其实,郑绥一迈起大步,没走两步就后悔,她也知晓这几日,因要离开的事,十九娘一直不开心,还和姑母闹着别扭,这会子,一听十八娘这话,遂停住了脚步,望了眼跟着十八娘赶上来的十九娘,神情依旧恹恹的提不劲,嘴角微嘟,于是道:“我听人说,生孩子很凶险,我想去园子里看阿嫂。”
她从前在平城时,邓世父的妻子,就是生小娘子的时候死去的,连着小娘子生下来就断气了,邓世父的儿子,邓冲后来和她一样,没有阿娘。
十八娘看着她们行走的方向,先时没留意,如今仔细一瞧,果然不是回望正园的路,而是去守勤园的,犹疑了一下,“可阿娘及舅母都去了那儿,况且刚才阿娘和舅母都嘱咐我们先回望正园,我们这样过去不太好。”
十八娘一向是乖孩子,很听大人的话,兼她自认为比十九娘先出生,一向以阿姐自居。
却见十九娘扬了扬头,搭腔道:“想过去就过去,我们是关心阿嫂。”
郑绥轻嗯一声,十八娘虽心中顾虑,但还是跟着她们俩一起过去。
大房虽人丁单薄,但郑绥她们一到守勤园,便发现园子里有很多人,就这么一会儿功夫,五房十八从婶和二十二从婶都过来了,还有些不认识的媳妇,大约是其他房里的人,甚至连着祖姑姑听到音讯都过来了。
进出的媳妇以及仆妇婢女就更多。
冯五娘,如今该称二娘子,忙不迭迎接照料到访的长辈。
“你们三位小娘子怎么来了。”冯五娘一怔,满是惊讶,但很快便催道:“快回去,这里在生孩子,乱得很,不适合你们过来。”
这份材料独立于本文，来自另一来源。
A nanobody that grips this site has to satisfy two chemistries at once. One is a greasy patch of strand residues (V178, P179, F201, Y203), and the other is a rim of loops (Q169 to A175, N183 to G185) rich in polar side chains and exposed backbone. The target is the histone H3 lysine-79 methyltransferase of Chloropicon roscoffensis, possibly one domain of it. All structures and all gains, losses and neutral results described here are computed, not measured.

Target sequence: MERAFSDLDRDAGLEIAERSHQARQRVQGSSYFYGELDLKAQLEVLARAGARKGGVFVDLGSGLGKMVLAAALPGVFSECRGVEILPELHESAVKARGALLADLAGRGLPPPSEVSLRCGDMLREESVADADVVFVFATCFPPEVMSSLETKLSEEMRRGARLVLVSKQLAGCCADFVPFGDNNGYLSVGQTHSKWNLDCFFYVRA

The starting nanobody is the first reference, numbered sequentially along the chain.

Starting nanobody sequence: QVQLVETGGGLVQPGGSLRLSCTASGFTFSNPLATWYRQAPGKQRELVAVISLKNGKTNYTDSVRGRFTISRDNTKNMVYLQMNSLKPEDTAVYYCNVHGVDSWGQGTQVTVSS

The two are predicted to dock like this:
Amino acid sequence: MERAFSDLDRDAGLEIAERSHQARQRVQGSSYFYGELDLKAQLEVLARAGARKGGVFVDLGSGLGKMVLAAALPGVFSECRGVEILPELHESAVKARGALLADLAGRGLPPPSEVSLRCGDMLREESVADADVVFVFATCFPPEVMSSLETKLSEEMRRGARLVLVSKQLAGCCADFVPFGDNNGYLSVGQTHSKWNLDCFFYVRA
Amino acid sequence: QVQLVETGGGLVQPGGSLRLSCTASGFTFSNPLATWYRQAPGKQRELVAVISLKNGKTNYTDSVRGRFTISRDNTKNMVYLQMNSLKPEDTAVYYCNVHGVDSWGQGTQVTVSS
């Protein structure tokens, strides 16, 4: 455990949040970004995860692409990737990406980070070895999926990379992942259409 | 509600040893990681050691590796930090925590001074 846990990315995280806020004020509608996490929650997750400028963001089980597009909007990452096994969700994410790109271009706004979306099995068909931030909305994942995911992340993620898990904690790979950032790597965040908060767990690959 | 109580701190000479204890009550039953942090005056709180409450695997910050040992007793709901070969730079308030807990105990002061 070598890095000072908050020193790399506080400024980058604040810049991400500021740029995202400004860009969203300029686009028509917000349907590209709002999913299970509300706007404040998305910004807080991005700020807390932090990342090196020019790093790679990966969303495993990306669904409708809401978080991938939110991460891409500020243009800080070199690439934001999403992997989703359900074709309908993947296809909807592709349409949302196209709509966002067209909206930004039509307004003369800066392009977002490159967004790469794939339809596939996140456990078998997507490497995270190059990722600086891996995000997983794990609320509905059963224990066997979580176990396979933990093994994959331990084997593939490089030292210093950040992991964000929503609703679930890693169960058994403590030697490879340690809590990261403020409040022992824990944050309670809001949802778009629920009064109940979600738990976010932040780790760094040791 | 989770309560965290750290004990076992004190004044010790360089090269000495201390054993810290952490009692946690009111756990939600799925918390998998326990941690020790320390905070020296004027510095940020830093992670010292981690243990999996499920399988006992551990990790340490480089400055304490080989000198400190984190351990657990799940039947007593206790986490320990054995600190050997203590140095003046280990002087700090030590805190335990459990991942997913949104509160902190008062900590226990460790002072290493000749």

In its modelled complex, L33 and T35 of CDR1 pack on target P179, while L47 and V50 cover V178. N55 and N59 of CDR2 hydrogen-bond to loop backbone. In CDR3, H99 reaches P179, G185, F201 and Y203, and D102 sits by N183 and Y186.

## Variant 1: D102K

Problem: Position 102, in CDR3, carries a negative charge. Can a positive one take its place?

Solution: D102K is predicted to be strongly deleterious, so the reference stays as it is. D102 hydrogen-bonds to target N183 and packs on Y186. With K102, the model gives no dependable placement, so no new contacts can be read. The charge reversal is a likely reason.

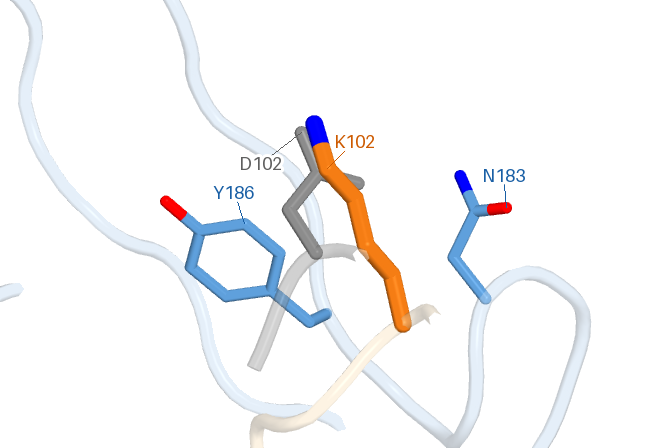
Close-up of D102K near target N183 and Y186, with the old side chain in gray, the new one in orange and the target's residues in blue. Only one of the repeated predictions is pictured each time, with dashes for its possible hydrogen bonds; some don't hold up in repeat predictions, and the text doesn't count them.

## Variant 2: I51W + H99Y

虽人还在中庭,但郑绥她们几个,还是能听到起居室那边传来略有些嘶哑的喊声,陆陆续续,不曾断绝。
郑绥脸色不由先煞白了几分,十八娘和十九娘也好不到哪儿去。
冯氏自是瞧见了,“听话,十娘带着两位妹妹先回去,等大嫂生了,我立即派人去告诉你们。”
郑绥自是不肯,待还要迈步,就瞧见大兄郑经过来,顿时间,郑绥倒是生了几分怯意。